姚長生聞言勾起唇角微微一笑道,“在大規模的軍隊到很遠的地方去打仗的時候,有個講究的是就食于敵。運輸的不便讓這些人注定不會帶著太多的糧草去打仗,所以他們就吃敵人的,喝敵人的,以戰養戰。”
姚長生起身走到書案前端著自己的茶盞走了過來,揭開蓋子,輕抿了兩口,“渴了自己倒水。”

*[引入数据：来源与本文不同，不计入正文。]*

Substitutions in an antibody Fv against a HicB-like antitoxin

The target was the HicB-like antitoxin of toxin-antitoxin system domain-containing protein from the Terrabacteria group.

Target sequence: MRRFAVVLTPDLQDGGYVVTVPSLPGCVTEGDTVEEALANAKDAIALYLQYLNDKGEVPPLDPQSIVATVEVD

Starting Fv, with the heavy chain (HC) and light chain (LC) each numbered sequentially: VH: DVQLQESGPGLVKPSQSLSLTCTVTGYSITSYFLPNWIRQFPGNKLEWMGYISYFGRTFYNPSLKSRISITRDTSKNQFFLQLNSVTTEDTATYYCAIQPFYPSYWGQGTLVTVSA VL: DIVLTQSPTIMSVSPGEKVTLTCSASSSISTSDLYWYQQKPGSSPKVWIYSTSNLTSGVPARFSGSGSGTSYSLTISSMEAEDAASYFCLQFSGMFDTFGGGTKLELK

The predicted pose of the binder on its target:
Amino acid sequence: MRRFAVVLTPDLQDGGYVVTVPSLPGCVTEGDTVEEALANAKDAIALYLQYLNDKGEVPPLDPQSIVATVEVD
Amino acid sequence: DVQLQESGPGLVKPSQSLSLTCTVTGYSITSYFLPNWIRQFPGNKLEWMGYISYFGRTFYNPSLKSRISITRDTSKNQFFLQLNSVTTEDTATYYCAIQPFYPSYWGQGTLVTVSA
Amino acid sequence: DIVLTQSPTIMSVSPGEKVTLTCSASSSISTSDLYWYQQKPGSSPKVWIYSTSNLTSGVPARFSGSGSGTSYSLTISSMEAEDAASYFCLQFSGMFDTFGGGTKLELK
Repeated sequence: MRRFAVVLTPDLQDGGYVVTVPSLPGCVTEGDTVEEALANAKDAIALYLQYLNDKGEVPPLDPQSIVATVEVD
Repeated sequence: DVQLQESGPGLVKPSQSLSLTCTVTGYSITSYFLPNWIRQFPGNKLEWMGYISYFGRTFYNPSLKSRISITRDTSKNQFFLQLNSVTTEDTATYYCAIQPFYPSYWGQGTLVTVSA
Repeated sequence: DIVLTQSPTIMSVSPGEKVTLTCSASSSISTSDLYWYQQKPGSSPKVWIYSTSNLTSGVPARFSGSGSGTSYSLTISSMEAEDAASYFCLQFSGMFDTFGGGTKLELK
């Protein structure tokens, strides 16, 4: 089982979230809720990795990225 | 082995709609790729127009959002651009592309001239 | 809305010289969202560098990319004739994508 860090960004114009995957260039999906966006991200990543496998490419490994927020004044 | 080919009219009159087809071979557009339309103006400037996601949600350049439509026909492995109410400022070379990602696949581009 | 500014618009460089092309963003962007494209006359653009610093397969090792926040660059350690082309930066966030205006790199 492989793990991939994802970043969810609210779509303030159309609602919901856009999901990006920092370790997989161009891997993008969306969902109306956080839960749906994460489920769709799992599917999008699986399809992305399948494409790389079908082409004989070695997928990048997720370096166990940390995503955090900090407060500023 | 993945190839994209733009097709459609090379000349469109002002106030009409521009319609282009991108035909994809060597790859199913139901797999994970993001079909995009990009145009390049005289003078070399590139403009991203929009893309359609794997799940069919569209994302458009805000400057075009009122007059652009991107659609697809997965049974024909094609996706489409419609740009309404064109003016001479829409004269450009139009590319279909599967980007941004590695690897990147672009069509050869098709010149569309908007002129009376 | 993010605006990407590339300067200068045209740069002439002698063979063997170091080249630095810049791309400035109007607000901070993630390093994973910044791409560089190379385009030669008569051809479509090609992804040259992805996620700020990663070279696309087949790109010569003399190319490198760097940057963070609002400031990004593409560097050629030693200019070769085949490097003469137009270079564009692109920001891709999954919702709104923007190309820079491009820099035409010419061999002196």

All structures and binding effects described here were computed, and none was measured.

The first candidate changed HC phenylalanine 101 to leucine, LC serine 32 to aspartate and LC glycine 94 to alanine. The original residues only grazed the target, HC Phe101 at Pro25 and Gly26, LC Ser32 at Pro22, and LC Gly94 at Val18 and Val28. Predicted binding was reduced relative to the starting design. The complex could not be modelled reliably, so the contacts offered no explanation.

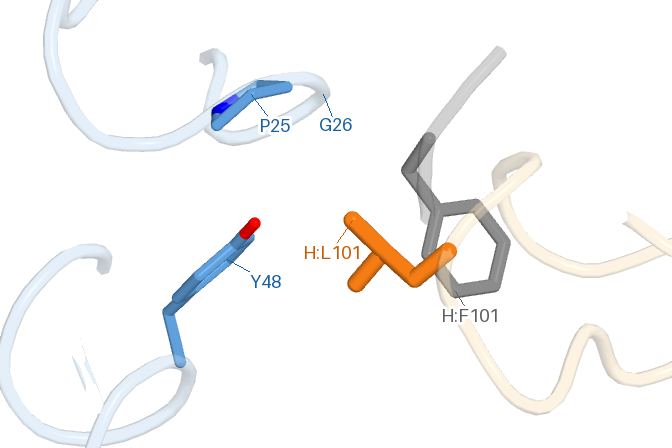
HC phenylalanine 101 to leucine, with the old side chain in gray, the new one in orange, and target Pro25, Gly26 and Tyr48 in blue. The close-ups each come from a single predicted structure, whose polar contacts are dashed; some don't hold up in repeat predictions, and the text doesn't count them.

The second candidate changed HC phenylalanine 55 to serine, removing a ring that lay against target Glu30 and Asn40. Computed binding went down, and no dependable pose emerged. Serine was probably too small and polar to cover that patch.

“我去。”何二楞跑到桌案前倒了兩杯水端了過來,放在了小幾上。
姚長生放下手中的茶盞看著他們繼續說道,“以戰養戰,最有名的就是大燕立國的那位皇帝,人家出征的時候,一人好幾匹馬,還都是母馬,后面還順帶著驅趕著很多的牛羊。餓了就吃牛羊肉,反正也不會變質,渴了就喝馬奶。就是依靠著這種軍糧,他的軍隊打下了這二十萬里錦繡江山,在糧草運送不便的情況下,還打到了西邊大食、波斯。”
“姚叔這是在夸他呢!”楚二少不解地看著他說道。
“該夸的夸,該罵的罵!確實有過人之處,我們不能片面的看問題。”姚長生不偏不倚地實話實說道。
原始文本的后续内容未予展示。